A radicalidade do conceito de direitos reprodutivos

Foto: João Godinho

Escrevi, na semana passada, sobre a propriedade de a presidente Dilma Rousseff ter declarado que “meio ambiente não é adereço”. Porém, na Conferência das Nações Unidas sobre Desenvolvimento Sustentável, a Rio+20, um conceito caro à luta internacional pelos direitos das mulheres à saúde foi golpeado, num consenso capitaneado pelo Brasil, atendendo a um anseio fundamentalista, desde a Conferência de População do Cairo (1994), daquele país não habitado por mulheres nem por crianças e que se comporta como religião ou como Estado, segundo as conveniências da hora: o Vaticano.

Por: Fátima Oliveira

Falo dos direitos reprodutivos, que na plataforma do Cairo estão expressos como se segue: “Os direitos reprodutivos abrangem certos direitos humanos já reconhecidos em leis nacionais, em documentos internacionais sobre direitos humanos, em outros documentos consensuais. Esses direitos se ancoram no reconhecimento do direito básico de todo casal e de todo indivíduo de decidir livre e responsavelmente sobre o número, o espaçamento e a oportunidade de ter filhos e de ter a informação e os meios de assim o fazer, e o direito de gozar do mais elevado padrão de saúde sexual e reprodutiva. Inclui também seu direito de tomar decisões sobre a reprodução, livre de discriminação, coerção ou violência” (§ 7.3).

Para Sônia Corrêa, Paulo de Martino Jannuzzi e José Eustáquio Diniz Alves, em “Direitos e saúde sexual e reprodutiva: Marco Teórico-Conceitual e Sistema de Indicadores”, “o conceito de direitos reprodutivos foi desenvolvido em resposta tanto às questões demográficas quanto às questões de saúde”. Acrescento que o referido conceito encerra uma reivindicação de ordem política sobre o Estado por qualidade na atenção à saúde da mulher e referenda a consigna “Nossos corpos nos pertencem”, razão da ira fundamentalista que o Vaticano expressa na ONU.

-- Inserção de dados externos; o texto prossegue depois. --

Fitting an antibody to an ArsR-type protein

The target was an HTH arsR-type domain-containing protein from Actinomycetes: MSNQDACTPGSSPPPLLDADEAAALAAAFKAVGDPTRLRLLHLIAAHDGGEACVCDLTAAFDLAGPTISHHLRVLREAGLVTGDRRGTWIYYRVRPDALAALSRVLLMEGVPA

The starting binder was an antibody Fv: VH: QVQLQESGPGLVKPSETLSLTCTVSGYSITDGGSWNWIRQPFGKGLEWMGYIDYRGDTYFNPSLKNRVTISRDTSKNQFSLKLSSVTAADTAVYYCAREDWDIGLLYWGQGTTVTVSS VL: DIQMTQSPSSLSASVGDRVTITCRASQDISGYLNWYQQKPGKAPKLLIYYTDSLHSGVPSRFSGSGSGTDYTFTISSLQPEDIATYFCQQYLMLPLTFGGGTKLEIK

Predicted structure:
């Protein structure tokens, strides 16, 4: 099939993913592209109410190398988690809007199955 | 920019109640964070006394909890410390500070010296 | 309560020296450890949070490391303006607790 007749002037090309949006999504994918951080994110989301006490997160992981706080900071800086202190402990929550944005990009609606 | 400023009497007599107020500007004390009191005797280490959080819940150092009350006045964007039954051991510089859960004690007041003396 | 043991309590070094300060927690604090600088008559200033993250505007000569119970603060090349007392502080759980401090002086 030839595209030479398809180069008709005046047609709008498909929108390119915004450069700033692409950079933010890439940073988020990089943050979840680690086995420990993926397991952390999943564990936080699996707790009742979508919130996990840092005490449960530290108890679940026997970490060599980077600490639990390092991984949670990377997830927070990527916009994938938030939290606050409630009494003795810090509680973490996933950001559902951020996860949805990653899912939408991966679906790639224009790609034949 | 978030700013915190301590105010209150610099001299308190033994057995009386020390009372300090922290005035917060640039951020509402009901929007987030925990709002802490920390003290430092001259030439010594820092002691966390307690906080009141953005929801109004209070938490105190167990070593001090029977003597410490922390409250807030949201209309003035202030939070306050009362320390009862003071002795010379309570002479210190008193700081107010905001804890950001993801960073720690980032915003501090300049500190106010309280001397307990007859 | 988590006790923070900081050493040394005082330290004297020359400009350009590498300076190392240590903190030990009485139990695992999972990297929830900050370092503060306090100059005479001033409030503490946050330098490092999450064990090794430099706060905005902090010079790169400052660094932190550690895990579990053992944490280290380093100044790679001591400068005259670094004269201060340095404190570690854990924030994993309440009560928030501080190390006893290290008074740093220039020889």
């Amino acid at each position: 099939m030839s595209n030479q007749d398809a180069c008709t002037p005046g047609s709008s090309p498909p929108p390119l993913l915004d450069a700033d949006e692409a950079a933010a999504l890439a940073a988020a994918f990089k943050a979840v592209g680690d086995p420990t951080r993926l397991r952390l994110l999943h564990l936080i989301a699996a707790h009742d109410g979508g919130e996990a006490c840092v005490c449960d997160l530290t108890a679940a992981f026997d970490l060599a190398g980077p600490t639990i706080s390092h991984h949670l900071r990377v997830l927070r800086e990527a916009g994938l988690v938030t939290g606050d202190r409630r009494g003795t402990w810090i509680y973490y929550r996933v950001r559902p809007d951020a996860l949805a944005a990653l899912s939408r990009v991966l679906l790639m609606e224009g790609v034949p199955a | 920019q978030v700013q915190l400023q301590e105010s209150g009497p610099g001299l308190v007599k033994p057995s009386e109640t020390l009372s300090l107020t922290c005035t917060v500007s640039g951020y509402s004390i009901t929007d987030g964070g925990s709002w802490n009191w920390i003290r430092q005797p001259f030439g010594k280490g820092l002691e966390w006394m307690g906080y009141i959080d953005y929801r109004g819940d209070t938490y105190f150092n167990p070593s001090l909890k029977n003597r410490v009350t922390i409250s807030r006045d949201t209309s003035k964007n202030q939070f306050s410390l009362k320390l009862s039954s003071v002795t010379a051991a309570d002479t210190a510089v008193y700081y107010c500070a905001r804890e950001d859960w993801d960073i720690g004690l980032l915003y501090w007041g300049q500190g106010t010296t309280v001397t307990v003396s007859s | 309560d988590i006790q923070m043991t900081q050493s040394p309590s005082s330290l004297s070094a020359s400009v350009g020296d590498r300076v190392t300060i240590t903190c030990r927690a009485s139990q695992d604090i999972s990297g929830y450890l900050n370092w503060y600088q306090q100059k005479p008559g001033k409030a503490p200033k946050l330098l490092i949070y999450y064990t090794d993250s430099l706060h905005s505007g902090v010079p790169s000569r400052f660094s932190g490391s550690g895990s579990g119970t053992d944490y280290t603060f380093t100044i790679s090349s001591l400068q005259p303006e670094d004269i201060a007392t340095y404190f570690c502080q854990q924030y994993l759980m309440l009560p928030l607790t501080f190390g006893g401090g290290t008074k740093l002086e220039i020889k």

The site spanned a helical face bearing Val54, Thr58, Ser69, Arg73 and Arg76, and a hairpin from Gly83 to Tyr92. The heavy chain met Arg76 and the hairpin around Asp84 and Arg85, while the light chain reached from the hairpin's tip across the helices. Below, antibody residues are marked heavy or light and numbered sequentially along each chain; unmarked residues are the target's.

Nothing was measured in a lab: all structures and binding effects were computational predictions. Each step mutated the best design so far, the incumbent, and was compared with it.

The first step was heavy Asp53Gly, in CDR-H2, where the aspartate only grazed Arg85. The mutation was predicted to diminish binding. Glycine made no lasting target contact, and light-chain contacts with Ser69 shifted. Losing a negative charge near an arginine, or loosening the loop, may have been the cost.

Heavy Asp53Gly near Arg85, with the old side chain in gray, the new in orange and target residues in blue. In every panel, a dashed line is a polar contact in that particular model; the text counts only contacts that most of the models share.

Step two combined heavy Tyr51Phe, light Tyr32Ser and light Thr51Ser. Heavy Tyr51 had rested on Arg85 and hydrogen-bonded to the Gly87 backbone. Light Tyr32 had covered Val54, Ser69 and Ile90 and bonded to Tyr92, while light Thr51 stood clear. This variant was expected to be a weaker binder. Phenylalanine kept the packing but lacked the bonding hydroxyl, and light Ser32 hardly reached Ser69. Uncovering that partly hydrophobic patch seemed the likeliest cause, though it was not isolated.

Tenho dito, por paradoxal que possa parecer, que “lutar pela saúde da mulher é a arte de fazer inimigos. Por que governantes e executores de políticas de saúde são intolerantes quando nos referimos à saúde da mulher? Ouvi de um secretário de saúde: ‘As feministas são muito abusadas, exigentes demais e nunca nada está bom para elas’. Enfim, somos umas chatas. Vai ver que somos! Afinal, o que é saúde da mulher em ‘feministês’, que soa como uma linguagem indecifrável para a maioria de governos e gestores de saúde, ou mesmo um palavrão, ou um xingamento à mãe deles?

A ONU concorda
com injustiças,
mandando
os direitos reprodutivos
para as profundas
do inferno, com o
aceite do Brasil

Saúde da mulher é um campo de assistência, estudos e pesquisas consolidado, cuja área de maior destaque é a dos direitos reprodutivos – que concentra mais conflitos referentes à opressão de gênero”. Para Sônia Corrêa e Betânia Ávila (2003), a saúde da mulher surgiu “como uma estratégia semântica para traduzir, em termos de debate público e propostas políticas, o lema feminista da década de 70: ‘Nossos corpos nos pertencem'”.
O controle social do processo de procriação é, por extensão, o controle da sexualidade e, embora não sendo a única causa, está também na base original da dominação de gênero; então, ao explicitar com fidelidade a situação de cidadania de segunda categoria na qual as mulheres vivem, saúde da mulher soa como uma subversão do status quo. Só pode ser. Não deixa de ser.

Reafirmo que nada demoverá o feminismo mundial de expressar desacordo quando o sistema Nações Unidas concorda com injustiças, mandando os direitos reprodutivos para as profundas do inferno, com o aceite do Brasil, que tratou os direitos reprodutivos como adereço inútil.